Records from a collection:
• • • • •
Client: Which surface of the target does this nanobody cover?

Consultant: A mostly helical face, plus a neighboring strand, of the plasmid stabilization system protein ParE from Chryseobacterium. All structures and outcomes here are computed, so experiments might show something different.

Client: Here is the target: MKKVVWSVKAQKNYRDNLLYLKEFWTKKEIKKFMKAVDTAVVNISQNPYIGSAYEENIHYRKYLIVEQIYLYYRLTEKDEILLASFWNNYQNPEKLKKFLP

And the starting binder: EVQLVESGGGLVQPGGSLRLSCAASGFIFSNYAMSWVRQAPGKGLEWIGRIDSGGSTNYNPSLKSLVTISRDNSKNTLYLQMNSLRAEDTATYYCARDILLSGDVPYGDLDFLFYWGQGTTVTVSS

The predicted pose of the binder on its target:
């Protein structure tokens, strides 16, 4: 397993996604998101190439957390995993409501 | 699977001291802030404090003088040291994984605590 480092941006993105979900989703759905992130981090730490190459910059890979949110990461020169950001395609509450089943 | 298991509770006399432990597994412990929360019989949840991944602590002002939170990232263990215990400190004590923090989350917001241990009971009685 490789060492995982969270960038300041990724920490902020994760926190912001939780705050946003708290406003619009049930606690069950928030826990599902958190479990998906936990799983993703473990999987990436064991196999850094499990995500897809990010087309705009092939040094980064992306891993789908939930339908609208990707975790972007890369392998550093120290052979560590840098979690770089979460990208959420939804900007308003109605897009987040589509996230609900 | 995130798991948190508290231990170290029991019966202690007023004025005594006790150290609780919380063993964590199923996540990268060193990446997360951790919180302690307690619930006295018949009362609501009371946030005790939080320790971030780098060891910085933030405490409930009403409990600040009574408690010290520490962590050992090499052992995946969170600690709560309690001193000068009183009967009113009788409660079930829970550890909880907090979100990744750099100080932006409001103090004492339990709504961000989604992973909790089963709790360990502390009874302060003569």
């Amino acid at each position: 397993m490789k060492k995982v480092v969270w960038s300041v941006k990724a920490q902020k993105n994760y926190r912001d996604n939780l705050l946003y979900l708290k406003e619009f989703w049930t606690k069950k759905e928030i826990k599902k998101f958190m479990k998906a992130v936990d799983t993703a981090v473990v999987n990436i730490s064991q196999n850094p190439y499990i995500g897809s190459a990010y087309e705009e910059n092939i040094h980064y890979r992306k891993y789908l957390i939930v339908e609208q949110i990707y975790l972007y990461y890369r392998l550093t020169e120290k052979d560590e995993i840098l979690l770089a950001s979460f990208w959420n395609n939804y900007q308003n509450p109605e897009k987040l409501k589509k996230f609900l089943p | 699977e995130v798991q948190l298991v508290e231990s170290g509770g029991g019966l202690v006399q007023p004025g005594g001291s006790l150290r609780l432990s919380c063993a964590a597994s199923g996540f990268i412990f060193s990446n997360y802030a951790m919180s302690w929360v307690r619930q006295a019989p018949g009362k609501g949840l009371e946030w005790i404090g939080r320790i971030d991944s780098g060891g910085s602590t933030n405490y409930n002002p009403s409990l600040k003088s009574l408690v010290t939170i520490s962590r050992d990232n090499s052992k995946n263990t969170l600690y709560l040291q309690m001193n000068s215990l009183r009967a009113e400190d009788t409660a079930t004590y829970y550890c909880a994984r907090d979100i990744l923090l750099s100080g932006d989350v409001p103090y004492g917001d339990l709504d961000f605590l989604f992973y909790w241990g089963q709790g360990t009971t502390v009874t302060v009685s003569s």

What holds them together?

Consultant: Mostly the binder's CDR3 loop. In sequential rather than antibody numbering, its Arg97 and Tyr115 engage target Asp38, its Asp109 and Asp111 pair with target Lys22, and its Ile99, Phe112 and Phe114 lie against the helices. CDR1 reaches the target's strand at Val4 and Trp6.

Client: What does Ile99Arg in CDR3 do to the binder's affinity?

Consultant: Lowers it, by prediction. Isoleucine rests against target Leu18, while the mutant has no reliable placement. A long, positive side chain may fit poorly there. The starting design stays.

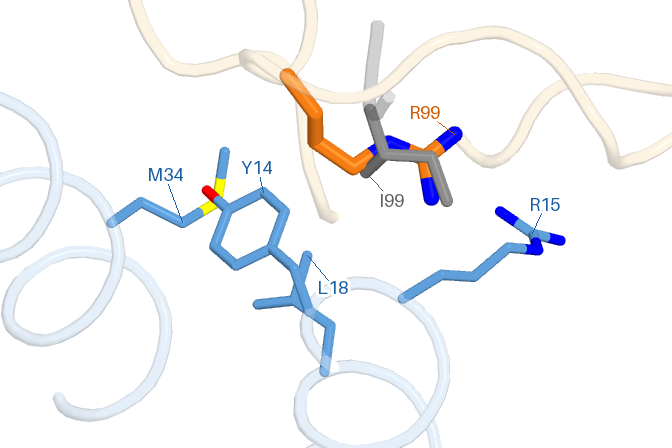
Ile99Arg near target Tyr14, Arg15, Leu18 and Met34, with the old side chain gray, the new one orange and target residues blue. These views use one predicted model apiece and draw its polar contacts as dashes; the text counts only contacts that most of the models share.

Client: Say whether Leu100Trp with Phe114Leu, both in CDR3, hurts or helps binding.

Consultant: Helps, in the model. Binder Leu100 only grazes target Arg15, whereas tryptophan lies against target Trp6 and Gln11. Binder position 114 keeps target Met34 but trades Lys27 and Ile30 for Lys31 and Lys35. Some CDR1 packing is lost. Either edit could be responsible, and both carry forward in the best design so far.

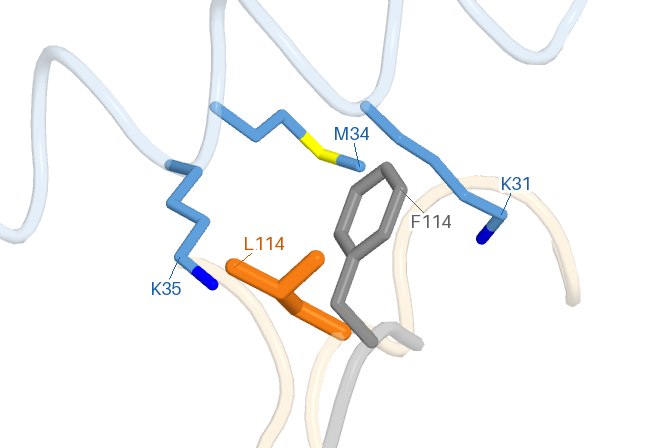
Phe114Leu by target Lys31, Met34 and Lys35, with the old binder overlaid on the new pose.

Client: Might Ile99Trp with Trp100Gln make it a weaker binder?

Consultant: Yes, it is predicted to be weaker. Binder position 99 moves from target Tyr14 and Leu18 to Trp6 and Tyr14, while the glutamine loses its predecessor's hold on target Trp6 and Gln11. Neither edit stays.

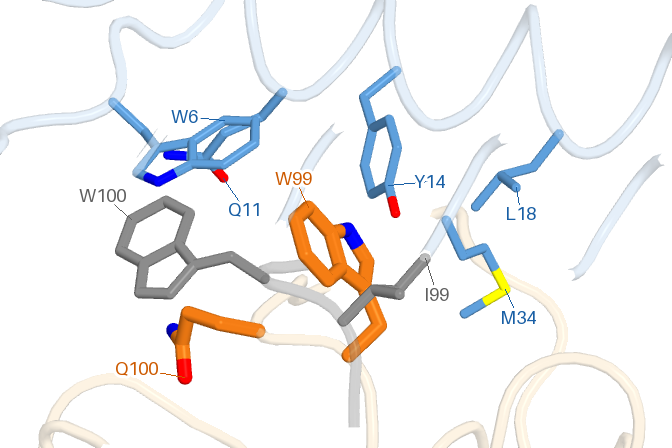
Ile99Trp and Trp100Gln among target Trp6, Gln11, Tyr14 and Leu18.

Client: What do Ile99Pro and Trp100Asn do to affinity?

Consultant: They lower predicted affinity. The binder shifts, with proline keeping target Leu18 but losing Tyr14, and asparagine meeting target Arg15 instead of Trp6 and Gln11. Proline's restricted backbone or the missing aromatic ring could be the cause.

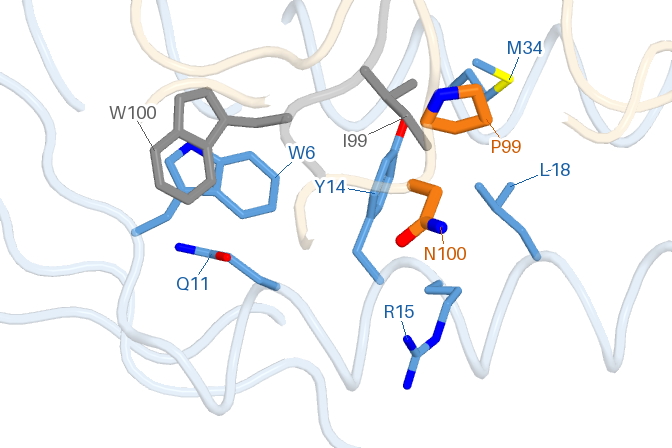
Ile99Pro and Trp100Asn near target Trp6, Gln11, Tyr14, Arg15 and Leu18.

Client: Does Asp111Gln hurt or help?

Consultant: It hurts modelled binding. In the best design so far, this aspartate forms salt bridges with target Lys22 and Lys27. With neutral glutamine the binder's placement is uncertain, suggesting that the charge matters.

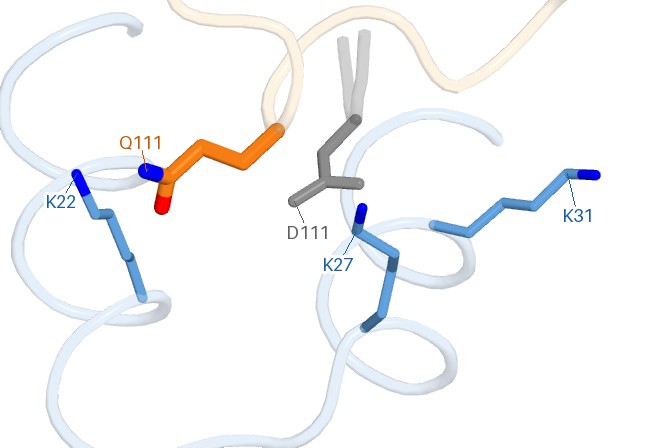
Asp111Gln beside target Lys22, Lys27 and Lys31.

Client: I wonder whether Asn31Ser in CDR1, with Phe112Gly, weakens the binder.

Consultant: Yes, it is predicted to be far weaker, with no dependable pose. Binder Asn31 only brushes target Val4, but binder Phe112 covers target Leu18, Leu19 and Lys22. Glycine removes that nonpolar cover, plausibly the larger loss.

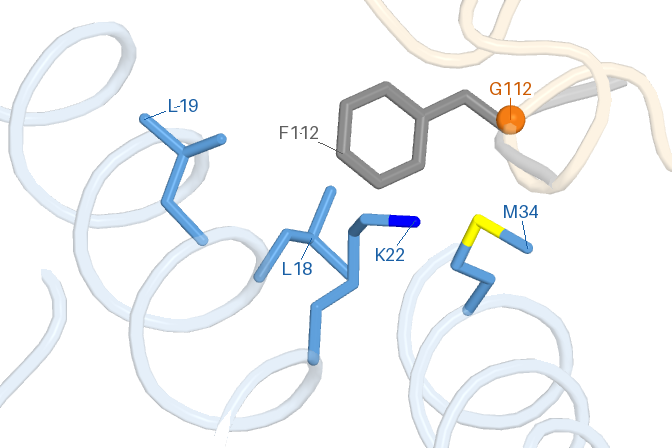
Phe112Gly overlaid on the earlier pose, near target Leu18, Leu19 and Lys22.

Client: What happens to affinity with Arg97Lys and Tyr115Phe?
• • • • •
TASK TO COMPLETE. Pictures are to be left out; repeat all the remaining data exactly.

SOLUTION.
Client: Which surface of the target does this nanobody cover?

Consultant: A mostly helical face, plus a neighboring strand, of the plasmid stabilization system protein ParE from Chryseobacterium. All structures and outcomes here are computed, so experiments might show something different.

Client: Here is the target: MKKVVWSVKAQKNYRDNLLYLKEFWTKKEIKKFMKAVDTAVVNISQNPYIGSAYEENIHYRKYLIVEQIYLYYRLTEKDEILLASFWNNYQNPEKLKKFLP

And the starting binder: EVQLVESGGGLVQPGGSLRLSCAASGFIFSNYAMSWVRQAPGKGLEWIGRIDSGGSTNYNPSLKSLVTISRDNSKNTLYLQMNSLRAEDTATYYCARDILLSGDVPYGDLDFLFYWGQGTTVTVSS

The predicted pose of the binder on its target:
């Protein structure tokens, strides 16, 4: 397993996604998101190439957390995993409501 | 699977001291802030404090003088040291994984605590 480092941006993105979900989703759905992130981090730490190459910059890979949110990461020169950001395609509450089943 | 298991509770006399432990597994412990929360019989949840991944602590002002939170990232263990215990400190004590923090989350917001241990009971009685 490789060492995982969270960038300041990724920490902020994760926190912001939780705050946003708290406003619009049930606690069950928030826990599902958190479990998906936990799983993703473990999987990436064991196999850094499990995500897809990010087309705009092939040094980064992306891993789908939930339908609208990707975790972007890369392998550093120290052979560590840098979690770089979460990208959420939804900007308003109605897009987040589509996230609900 | 995130798991948190508290231990170290029991019966202690007023004025005594006790150290609780919380063993964590199923996540990268060193990446997360951790919180302690307690619930006295018949009362609501009371946030005790939080320790971030780098060891910085933030405490409930009403409990600040009574408690010290520490962590050992090499052992995946969170600690709560309690001193000068009183009967009113009788409660079930829970550890909880907090979100990744750099100080932006409001103090004492339990709504961000989604992973909790089963709790360990502390009874302060003569």
């Amino acid at each position: 397993m490789k060492k995982v480092v969270w960038s300041v941006k990724a920490q902020k993105n994760y926190r912001d996604n939780l705050l946003y979900l708290k406003e619009f989703w049930t606690k069950k759905e928030i826990k599902k998101f958190m479990k998906a992130v936990d799983t993703a981090v473990v999987n990436i730490s064991q196999n850094p190439y499990i995500g897809s190459a990010y087309e705009e910059n092939i040094h980064y890979r992306k891993y789908l957390i939930v339908e609208q949110i990707y975790l972007y990461y890369r392998l550093t020169e120290k052979d560590e995993i840098l979690l770089a950001s979460f990208w959420n395609n939804y900007q308003n509450p109605e897009k987040l409501k589509k996230f609900l089943p | 699977e995130v798991q948190l298991v508290e231990s170290g509770g029991g019966l202690v006399q007023p004025g005594g001291s006790l150290r609780l432990s919380c063993a964590a597994s199923g996540f990268i412990f060193s990446n997360y802030a951790m919180s302690w929360v307690r619930q006295a019989p018949g009362k609501g949840l009371e946030w005790i404090g939080r320790i971030d991944s780098g060891g910085s602590t933030n405490y409930n002002p009403s409990l600040k003088s009574l408690v010290t939170i520490s962590r050992d990232n090499s052992k995946n263990t969170l600690y709560l040291q309690m001193n000068s215990l009183r009967a009113e400190d009788t409660a079930t004590y829970y550890c909880a994984r907090d979100i990744l923090l750099s100080g932006d989350v409001p103090y004492g917001d339990l709504d961000f605590l989604f992973y909790w241990g089963q709790g360990t009971t502390v009874t302060v009685s003569s």

What holds them together?

Consultant: Mostly the binder's CDR3 loop. In sequential rather than antibody numbering, its Arg97 and Tyr115 engage target Asp38, its Asp109 and Asp111 pair with target Lys22, and its Ile99, Phe112 and Phe114 lie against the helices. CDR1 reaches the target's strand at Val4 and Trp6.

Client: What does Ile99Arg in CDR3 do to the binder's affinity?

Consultant: Lowers it, by prediction. Isoleucine rests against target Leu18, while the mutant has no reliable placement. A long, positive side chain may fit poorly there. The starting design stays.

Ile99Arg near target Tyr14, Arg15, Leu18 and Met34, with the old side chain gray, the new one orange and target residues blue. These views use one predicted model apiece and draw its polar contacts as dashes; the text counts only contacts that most of the models share.

Client: Say whether Leu100Trp with Phe114Leu, both in CDR3, hurts or helps binding.

Consultant: Helps, in the model. Binder Leu100 only grazes target Arg15, whereas tryptophan lies against target Trp6 and Gln11. Binder position 114 keeps target Met34 but trades Lys27 and Ile30 for Lys31 and Lys35. Some CDR1 packing is lost. Either edit could be responsible, and both carry forward in the best design so far.

Phe114Leu by target Lys31, Met34 and Lys35, with the old binder overlaid on the new pose.

Client: Might Ile99Trp with Trp100Gln make it a weaker binder?

Consultant: Yes, it is predicted to be weaker. Binder position 99 moves from target Tyr14 and Leu18 to Trp6 and Tyr14, while the glutamine loses its predecessor's hold on target Trp6 and Gln11. Neither edit stays.

Ile99Trp and Trp100Gln among target Trp6, Gln11, Tyr14 and Leu18.

Client: What do Ile99Pro and Trp100Asn do to affinity?

Consultant: They lower predicted affinity. The binder shifts, with proline keeping target Leu18 but losing Tyr14, and asparagine meeting target Arg15 instead of Trp6 and Gln11. Proline's restricted backbone or the missing aromatic ring could be the cause.

Ile99Pro and Trp100Asn near target Trp6, Gln11, Tyr14, Arg15 and Leu18.

Client: Does Asp111Gln hurt or help?

Consultant: It hurts modelled binding. In the best design so far, this aspartate forms salt bridges with target Lys22 and Lys27. With neutral glutamine the binder's placement is uncertain, suggesting that the charge matters.

Asp111Gln beside target Lys22, Lys27 and Lys31.

Client: I wonder whether Asn31Ser in CDR1, with Phe112Gly, weakens the binder.

Consultant: Yes, it is predicted to be far weaker, with no dependable pose. Binder Asn31 only brushes target Val4, but binder Phe112 covers target Leu18, Leu19 and Lys22. Glycine removes that nonpolar cover, plausibly the larger loss.

Phe112Gly overlaid on the earlier pose, near target Leu18, Leu19 and Lys22.

Client: What happens to affinity with Arg97Lys and Tyr115Phe?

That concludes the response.